就像先知以利亞時代的以色列人,在神與巴力之間「心持兩意」,既不專心跟隨神,又不完全離棄偶像(列王紀上十八章21節)。
因此,本文不僅是對古代智慧的闡釋,更是對當代基督徒的一記當頭棒喝:唯有回到聖經所啟示的「古舊福音」,人才可能在這瞬息萬變的世界中,抓住那不改變的永恆。
上述才是要緊的事,與生命攸關,但少為人所知,這生命是神所賜的,無法由人的修練而得著。
尤其是在今天,更難叫人留心這些真正重要的事。
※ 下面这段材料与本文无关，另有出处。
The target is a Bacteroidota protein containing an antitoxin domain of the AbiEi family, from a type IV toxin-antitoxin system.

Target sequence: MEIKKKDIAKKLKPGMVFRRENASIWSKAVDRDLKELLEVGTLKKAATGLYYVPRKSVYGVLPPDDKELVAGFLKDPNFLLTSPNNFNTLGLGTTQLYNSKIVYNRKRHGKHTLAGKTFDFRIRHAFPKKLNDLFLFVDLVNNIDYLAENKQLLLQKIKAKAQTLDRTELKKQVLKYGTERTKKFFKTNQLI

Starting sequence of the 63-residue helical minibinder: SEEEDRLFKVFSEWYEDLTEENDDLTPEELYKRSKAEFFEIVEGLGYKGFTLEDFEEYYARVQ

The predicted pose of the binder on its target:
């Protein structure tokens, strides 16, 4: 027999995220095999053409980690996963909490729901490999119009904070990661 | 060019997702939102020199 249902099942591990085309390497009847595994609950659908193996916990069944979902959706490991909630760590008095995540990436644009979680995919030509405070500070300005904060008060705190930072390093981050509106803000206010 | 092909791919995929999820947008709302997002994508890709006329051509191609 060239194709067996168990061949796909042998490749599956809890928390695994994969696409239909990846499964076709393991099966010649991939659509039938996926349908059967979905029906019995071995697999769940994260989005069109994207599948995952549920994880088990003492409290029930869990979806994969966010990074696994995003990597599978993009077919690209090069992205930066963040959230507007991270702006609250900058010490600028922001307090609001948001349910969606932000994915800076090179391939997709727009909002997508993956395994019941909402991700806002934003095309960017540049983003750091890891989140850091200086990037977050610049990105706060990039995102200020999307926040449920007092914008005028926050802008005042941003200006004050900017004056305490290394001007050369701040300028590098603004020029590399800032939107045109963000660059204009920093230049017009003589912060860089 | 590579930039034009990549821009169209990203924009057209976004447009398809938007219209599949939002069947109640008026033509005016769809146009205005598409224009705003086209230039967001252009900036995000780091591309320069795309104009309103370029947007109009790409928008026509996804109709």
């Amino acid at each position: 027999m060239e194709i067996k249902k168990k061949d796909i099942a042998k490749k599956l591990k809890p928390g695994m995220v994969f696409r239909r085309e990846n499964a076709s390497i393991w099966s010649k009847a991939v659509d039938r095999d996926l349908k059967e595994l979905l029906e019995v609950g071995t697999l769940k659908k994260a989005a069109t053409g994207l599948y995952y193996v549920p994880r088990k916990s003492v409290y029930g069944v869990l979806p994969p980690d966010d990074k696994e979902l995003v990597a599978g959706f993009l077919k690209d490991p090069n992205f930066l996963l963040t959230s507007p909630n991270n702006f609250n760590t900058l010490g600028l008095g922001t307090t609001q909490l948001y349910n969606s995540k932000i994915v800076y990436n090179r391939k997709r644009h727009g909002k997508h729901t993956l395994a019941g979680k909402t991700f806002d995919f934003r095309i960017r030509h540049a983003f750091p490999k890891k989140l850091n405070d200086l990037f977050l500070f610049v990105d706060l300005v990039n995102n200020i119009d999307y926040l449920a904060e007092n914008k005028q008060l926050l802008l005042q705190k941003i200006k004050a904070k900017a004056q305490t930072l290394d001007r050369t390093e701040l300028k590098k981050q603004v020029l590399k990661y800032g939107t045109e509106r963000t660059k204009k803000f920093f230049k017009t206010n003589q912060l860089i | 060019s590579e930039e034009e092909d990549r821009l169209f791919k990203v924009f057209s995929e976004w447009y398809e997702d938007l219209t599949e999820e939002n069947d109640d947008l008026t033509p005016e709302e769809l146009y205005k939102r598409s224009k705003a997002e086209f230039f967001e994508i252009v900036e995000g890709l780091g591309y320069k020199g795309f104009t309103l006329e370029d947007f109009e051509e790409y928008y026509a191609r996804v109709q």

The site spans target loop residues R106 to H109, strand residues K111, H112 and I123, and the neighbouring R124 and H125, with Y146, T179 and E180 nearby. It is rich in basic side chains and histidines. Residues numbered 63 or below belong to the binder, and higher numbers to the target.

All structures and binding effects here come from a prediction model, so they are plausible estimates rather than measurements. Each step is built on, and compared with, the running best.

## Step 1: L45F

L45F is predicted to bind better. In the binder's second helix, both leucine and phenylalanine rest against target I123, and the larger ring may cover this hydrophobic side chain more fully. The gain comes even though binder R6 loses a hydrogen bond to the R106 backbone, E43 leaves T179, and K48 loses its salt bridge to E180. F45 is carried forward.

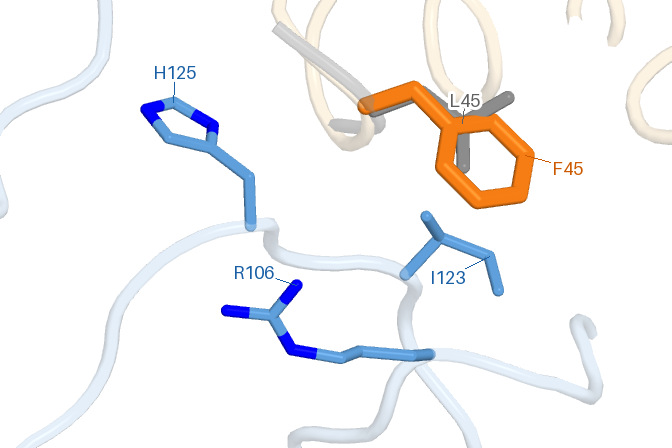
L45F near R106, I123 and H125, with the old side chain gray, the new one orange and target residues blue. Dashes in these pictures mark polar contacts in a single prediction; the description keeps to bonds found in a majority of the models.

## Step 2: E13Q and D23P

神的僕人離開正路,不談這些嚴肅的、永存的事情。每當談到政治和世界大事時,緊張不安、心緒不寧的世人,反會一窩蜂的湧去聽。完全弄錯了重點,浪費自己的時間。
事實上,保羅早已預言:「時候要到,人必厭煩純正的道理,耳朵發癢,就隨從自己的情慾,增添好些師傅,並且掩耳不聽真道,偏向荒渺的言語。」(提摩太後書四章3-4節)
聖經教導我們的是永恆的真理,而我們要傳講的也正是聖經中記載的真理。願我們在這喧囂的時代,能像馬利亞一樣,選擇那「上好的福分」,是不能奪去的(路加福音十章42節)。